Elected Republicans in Washington also expressed frustration, publicly scolding Mr. Gianforte.
“Should the gentleman apologize? Yeah, I think he should apologize,” Mr. Ryan, the House speaker, said. “I know he has his own version, and I’m sure he’s going to have more to say, but there’s no call for this, no matter what — on any circumstance.”
Mr. Gianforte kept silent while the polls were open on Thursday, and his campaign aides did not respond to messages.
His outburst placed Republicans in a distinctly awkward position as ballots were being cast, with victory in the race suddenly looking as uncomfortable as defeat.
A loss would have been an embarrassing setback and encouraged Democratic hopes for taking control of the House next year. But his victory forces Republicans in Congress to interact with, and address the behavior of, a man summoned to the Gallatin County Courthouse on June 7 to answer an accusation that he “purposely or knowingly” caused “bodily injury to another.”
While private polling consistently showed him ahead of Mr. Quist, Republicans fumed that Mr. Gianforte seemed unable to establish a dominant lead.
But a monthslong advertising onslaught assailing Mr. Quist on issues ranging from his troubled personal finances to his suggestion of a gun registry ultimately paid dividends.
In Montana, the news of the altercation spread like a Big Sky wildfire, dominating newspaper front pages and local television news in Bozeman, Mr.

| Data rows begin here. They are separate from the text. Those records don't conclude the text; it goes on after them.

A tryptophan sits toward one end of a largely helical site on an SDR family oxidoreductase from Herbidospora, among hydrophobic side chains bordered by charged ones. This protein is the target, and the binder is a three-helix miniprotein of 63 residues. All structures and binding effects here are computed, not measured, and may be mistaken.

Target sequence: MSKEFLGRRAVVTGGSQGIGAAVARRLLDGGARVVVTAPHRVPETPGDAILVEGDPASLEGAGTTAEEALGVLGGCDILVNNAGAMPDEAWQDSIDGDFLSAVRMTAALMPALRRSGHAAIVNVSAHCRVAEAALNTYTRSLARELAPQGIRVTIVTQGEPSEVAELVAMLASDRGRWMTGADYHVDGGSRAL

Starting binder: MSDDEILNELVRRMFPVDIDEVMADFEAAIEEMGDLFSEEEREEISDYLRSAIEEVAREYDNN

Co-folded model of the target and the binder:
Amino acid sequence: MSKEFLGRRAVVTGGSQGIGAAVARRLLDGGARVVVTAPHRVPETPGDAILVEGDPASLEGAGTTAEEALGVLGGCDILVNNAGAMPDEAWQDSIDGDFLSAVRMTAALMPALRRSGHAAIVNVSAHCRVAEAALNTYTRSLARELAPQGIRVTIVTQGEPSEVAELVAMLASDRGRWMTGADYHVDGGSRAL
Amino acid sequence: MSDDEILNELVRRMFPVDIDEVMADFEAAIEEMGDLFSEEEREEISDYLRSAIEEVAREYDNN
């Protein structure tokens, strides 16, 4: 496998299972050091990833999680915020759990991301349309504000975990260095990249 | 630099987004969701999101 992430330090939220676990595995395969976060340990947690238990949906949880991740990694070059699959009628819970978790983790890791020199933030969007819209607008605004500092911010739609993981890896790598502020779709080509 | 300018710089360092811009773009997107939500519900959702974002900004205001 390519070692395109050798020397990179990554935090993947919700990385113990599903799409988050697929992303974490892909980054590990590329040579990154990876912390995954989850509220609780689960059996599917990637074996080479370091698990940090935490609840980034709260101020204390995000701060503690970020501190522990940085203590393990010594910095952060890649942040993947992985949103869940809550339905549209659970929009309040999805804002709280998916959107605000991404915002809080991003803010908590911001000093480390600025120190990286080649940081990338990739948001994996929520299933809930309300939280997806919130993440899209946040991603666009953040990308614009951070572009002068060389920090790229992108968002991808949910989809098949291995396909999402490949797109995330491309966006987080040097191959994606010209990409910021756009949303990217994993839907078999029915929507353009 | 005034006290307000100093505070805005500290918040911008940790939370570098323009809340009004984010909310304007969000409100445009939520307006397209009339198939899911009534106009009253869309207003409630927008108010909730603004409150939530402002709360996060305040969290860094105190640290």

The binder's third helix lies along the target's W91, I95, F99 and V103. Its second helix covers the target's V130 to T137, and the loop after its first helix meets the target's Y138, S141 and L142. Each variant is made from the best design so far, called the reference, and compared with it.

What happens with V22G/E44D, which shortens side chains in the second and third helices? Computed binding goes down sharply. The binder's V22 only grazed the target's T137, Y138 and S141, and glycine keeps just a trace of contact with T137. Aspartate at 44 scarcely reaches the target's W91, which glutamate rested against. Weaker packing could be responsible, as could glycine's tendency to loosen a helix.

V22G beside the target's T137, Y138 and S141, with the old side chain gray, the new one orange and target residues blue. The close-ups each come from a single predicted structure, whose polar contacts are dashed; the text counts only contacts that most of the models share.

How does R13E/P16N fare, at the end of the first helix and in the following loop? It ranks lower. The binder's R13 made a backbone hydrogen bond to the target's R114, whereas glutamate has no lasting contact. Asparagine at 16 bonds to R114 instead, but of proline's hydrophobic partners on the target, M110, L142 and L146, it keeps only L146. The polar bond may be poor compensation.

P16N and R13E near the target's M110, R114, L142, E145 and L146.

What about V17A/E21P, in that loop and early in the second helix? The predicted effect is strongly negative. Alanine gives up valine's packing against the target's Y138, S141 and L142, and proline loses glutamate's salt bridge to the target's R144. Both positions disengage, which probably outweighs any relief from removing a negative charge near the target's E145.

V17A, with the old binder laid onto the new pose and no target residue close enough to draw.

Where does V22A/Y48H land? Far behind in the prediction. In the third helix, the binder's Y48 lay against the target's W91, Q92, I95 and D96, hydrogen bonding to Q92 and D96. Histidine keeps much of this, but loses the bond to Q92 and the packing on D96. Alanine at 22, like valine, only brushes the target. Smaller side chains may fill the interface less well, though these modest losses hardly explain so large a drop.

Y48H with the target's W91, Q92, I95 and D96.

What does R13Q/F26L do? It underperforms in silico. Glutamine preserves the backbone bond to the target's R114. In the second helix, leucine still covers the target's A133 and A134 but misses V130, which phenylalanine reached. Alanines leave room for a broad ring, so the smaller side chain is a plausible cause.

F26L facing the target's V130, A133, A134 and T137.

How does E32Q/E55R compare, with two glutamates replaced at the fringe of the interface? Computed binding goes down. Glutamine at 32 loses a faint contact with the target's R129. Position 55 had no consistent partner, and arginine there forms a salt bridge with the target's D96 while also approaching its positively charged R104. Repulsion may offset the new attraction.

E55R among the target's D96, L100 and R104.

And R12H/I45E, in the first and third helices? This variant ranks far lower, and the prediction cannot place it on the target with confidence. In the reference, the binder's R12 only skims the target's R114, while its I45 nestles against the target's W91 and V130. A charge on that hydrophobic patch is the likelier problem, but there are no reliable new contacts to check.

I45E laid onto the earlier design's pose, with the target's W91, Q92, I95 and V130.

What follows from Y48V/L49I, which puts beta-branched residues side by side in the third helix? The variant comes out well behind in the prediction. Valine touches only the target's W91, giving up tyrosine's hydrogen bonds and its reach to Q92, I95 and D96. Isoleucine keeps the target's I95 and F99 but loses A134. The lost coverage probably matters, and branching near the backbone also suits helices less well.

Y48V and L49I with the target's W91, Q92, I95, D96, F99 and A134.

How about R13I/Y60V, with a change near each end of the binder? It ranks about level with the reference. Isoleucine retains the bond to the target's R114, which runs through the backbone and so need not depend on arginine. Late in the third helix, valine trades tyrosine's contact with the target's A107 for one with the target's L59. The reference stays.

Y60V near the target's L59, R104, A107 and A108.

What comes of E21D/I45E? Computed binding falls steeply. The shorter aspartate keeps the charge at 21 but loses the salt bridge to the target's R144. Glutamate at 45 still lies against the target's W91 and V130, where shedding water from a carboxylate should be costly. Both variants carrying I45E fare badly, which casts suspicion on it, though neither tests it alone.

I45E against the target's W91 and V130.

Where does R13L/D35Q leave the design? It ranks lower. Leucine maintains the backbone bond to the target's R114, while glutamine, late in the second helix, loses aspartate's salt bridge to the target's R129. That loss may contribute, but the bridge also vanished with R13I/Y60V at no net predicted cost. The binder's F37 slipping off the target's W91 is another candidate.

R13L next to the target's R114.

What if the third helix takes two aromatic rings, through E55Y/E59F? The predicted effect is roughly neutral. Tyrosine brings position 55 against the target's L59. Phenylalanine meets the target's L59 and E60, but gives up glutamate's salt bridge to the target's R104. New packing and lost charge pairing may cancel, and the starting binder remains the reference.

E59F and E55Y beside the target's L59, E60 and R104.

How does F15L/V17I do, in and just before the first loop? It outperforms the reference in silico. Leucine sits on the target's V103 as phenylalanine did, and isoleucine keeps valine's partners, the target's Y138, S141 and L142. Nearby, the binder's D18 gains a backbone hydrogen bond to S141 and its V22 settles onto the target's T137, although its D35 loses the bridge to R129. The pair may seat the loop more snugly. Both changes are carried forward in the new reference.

Gianforte’s adopted hometown, and across the sprawling state. Three of the largest daily papers in the state rescinded their endorsements of him.
Democrats here were newly buoyant about their chances but stopped short of predicting victory, given that more than 250,000 votes had been cast by Wednesday. There are some 700,000 voters in the state, and few political veterans expected turnout to reach much higher than 60 percent.

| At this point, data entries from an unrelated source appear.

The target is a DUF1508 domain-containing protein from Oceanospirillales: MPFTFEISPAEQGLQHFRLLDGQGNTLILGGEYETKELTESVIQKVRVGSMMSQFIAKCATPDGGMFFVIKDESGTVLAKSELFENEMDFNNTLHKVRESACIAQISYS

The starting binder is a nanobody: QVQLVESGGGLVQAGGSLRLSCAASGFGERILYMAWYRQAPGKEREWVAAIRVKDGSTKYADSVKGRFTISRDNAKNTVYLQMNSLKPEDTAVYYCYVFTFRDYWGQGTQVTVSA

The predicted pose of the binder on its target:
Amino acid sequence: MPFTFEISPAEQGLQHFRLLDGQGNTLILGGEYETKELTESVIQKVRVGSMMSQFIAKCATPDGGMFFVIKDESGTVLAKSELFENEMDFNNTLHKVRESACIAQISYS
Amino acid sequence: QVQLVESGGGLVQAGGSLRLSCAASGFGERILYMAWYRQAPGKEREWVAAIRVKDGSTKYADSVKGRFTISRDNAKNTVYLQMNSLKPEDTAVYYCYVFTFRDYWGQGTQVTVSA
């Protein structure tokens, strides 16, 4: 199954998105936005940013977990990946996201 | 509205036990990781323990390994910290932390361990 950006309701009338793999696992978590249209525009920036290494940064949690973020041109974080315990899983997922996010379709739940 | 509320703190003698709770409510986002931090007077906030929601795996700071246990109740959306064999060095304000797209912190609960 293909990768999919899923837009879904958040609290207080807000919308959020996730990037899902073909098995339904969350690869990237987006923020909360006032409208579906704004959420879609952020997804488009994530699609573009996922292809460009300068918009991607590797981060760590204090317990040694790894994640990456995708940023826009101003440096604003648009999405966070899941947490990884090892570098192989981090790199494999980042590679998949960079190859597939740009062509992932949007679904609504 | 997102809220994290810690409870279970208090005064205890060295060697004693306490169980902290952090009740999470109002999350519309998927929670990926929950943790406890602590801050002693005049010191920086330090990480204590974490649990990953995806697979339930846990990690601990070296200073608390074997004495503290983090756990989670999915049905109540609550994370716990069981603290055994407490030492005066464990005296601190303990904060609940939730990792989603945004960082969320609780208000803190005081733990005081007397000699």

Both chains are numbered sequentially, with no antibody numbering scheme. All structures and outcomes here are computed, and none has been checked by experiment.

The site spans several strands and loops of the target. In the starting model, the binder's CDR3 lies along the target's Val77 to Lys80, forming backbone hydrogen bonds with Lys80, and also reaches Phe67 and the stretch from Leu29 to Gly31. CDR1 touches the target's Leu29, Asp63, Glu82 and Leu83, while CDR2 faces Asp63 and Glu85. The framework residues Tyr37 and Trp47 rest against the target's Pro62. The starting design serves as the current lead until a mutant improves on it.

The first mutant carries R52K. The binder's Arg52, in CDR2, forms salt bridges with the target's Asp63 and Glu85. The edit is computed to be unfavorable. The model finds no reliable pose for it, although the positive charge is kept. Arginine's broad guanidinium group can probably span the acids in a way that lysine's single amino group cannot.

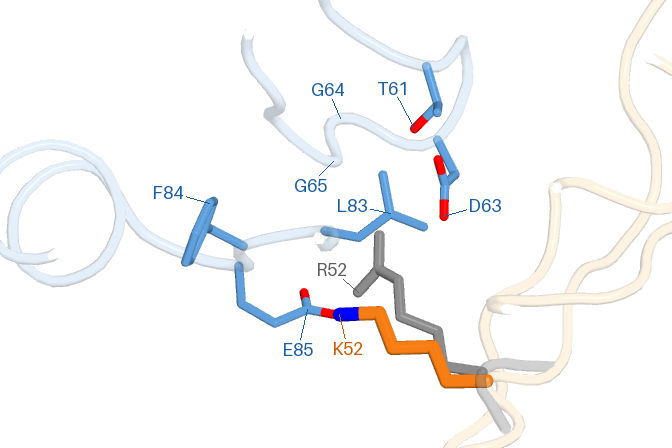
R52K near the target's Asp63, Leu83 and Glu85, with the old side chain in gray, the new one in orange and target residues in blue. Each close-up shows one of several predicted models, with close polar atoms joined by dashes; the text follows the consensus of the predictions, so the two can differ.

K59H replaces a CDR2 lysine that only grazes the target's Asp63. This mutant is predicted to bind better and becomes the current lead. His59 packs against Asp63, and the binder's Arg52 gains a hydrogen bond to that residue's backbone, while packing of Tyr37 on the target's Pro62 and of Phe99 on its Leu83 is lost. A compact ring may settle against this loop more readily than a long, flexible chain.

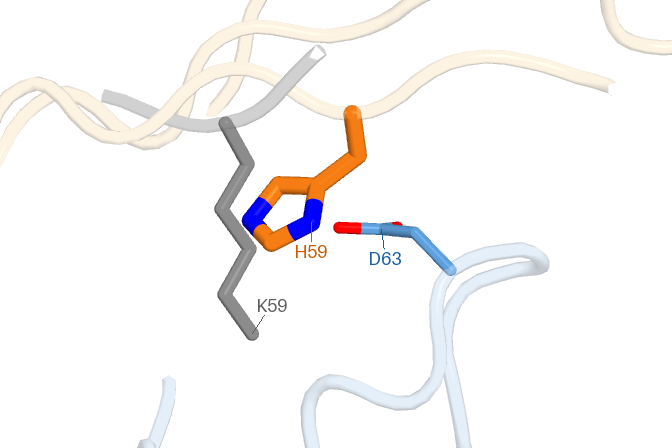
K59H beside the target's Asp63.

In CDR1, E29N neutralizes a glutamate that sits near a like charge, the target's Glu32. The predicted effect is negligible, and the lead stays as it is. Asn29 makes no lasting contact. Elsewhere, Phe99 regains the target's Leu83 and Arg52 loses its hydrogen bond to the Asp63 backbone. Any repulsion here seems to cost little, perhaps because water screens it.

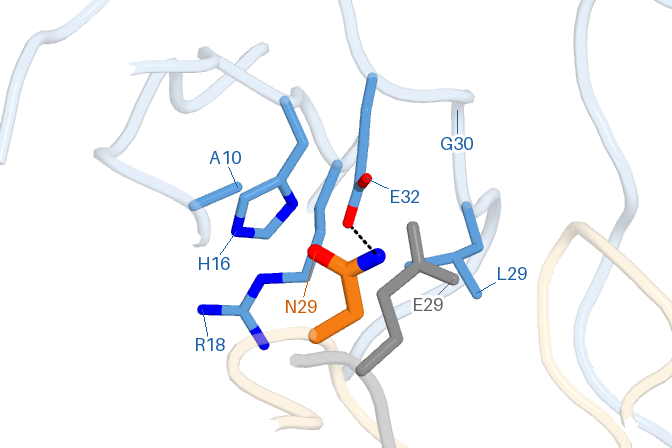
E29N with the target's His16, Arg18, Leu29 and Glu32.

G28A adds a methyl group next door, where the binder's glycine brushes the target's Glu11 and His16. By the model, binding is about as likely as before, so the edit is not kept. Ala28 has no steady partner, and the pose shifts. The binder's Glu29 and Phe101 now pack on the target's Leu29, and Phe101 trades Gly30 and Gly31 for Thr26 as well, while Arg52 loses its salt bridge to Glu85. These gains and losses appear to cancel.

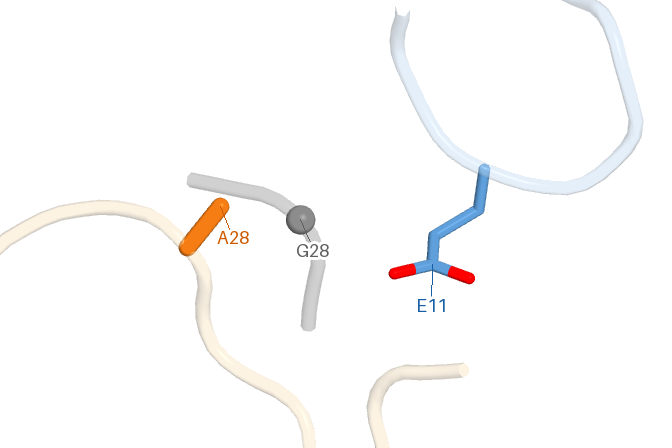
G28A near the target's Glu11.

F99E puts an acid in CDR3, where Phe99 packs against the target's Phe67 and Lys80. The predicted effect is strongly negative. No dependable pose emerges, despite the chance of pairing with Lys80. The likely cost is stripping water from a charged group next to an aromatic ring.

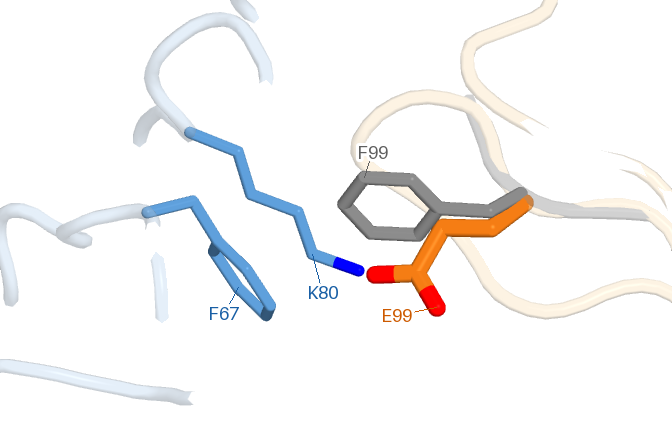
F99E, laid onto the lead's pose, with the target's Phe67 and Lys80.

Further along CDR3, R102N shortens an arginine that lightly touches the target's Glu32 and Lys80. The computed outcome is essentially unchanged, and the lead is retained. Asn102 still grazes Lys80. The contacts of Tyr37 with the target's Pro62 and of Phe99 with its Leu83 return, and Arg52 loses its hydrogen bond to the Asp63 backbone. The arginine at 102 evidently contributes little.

In downtown Bozeman on Thursday, many said they had already voted or were unmoved.
“I was already going to vote for Rob Quist,” said Ariel Lusty, a 22-year-old graduate student at Montana State, who sported an “I Voted” sticker as she sat inside Wild Joe’s Coffee Spot.
Richard Shanahan, a 75-year-old architect in Bozeman, said he had already voted by mail for Mr. Gianforte and was largely unbothered by the ugly end to the campaign.
“It doesn’t change my mind at all,” said Mr. Shanahan, who remarked on how ubiquitous the news had become overnight. “I think it’s being blown out of proportion.”